- Required action -
Where does the string "together" occur in the records? Copy each line that holds it.
---+---
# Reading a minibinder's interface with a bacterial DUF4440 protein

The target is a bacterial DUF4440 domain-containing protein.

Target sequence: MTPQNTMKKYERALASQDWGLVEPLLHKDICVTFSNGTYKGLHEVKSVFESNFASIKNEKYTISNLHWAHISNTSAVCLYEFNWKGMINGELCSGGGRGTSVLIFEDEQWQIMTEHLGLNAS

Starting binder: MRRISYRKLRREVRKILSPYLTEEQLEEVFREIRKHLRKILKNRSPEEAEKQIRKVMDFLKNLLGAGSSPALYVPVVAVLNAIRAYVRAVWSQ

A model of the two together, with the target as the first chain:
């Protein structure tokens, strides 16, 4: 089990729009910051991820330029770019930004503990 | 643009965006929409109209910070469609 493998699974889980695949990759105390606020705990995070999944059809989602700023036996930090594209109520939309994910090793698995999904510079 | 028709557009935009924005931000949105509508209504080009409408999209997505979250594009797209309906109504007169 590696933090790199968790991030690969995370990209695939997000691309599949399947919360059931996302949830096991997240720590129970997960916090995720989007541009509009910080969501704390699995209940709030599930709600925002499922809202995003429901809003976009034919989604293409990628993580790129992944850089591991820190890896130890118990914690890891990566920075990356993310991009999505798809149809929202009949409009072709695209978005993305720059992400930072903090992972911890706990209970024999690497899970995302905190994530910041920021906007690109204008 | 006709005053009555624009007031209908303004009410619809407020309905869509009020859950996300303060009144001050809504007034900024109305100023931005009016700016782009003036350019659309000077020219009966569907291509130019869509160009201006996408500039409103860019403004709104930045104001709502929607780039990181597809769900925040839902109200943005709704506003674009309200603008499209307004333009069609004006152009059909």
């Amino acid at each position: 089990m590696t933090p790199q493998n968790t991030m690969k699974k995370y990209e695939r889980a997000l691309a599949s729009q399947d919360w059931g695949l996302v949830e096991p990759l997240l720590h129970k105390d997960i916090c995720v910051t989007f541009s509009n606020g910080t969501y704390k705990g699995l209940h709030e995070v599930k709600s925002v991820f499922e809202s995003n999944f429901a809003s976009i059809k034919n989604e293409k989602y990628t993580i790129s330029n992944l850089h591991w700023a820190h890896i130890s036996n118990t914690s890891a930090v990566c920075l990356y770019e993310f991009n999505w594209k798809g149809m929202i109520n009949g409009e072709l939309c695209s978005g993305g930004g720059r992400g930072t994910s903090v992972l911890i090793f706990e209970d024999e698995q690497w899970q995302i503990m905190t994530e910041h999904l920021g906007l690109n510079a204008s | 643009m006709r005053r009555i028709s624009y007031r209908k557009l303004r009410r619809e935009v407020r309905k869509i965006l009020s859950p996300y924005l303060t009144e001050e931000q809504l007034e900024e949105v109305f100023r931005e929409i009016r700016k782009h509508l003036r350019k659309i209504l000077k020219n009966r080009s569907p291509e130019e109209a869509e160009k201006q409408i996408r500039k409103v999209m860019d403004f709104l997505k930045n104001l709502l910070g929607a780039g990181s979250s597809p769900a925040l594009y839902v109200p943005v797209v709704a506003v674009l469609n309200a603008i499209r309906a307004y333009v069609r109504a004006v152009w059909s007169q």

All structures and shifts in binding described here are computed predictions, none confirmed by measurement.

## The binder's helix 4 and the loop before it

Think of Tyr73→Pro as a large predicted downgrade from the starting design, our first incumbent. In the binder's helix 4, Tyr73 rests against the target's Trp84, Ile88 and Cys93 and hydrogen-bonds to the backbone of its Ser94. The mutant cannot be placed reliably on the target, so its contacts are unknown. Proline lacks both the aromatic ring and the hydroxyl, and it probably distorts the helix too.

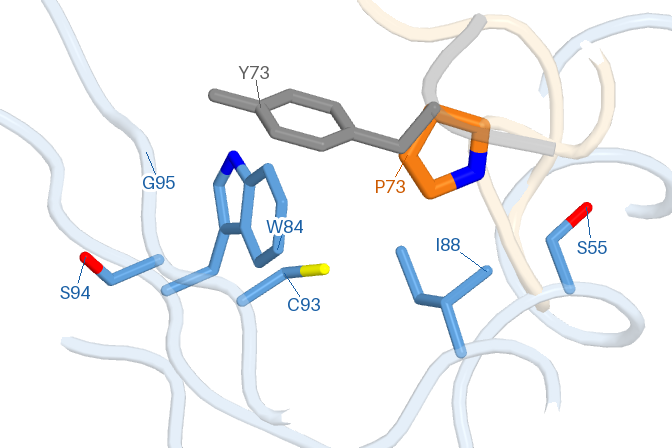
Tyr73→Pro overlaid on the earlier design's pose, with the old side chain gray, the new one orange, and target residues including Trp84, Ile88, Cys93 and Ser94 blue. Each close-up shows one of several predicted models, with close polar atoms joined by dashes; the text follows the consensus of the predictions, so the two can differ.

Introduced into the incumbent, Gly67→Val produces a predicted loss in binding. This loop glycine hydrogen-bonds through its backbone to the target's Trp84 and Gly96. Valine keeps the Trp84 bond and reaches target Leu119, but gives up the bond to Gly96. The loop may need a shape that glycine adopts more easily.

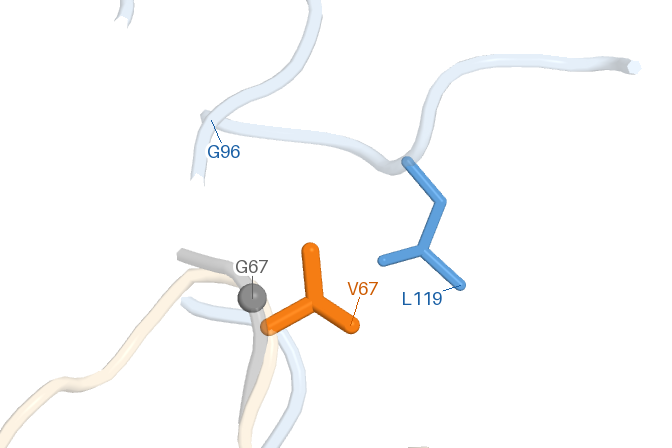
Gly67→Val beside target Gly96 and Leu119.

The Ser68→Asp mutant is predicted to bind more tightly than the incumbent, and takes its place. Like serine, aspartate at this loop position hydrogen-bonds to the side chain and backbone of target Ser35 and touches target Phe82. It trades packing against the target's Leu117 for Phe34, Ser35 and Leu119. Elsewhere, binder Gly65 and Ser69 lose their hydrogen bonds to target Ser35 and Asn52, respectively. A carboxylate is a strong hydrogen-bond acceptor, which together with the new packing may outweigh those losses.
---+---
- Written solution -
A model of the two together, with the target as the first chain:
The Ser68→Asp mutant is predicted to bind more tightly than the incumbent, and takes its place. Like serine, aspartate at this loop position hydrogen-bonds to the side chain and backbone of target Ser35 and touches target Phe82. It trades packing against the target's Leu117 for Phe34, Ser35 and Leu119. Elsewhere, binder Gly65 and Ser69 lose their hydrogen bonds to target Ser35 and Asn52, respectively. A carboxylate is a strong hydrogen-bond acceptor, which together with the new packing may outweigh those losses.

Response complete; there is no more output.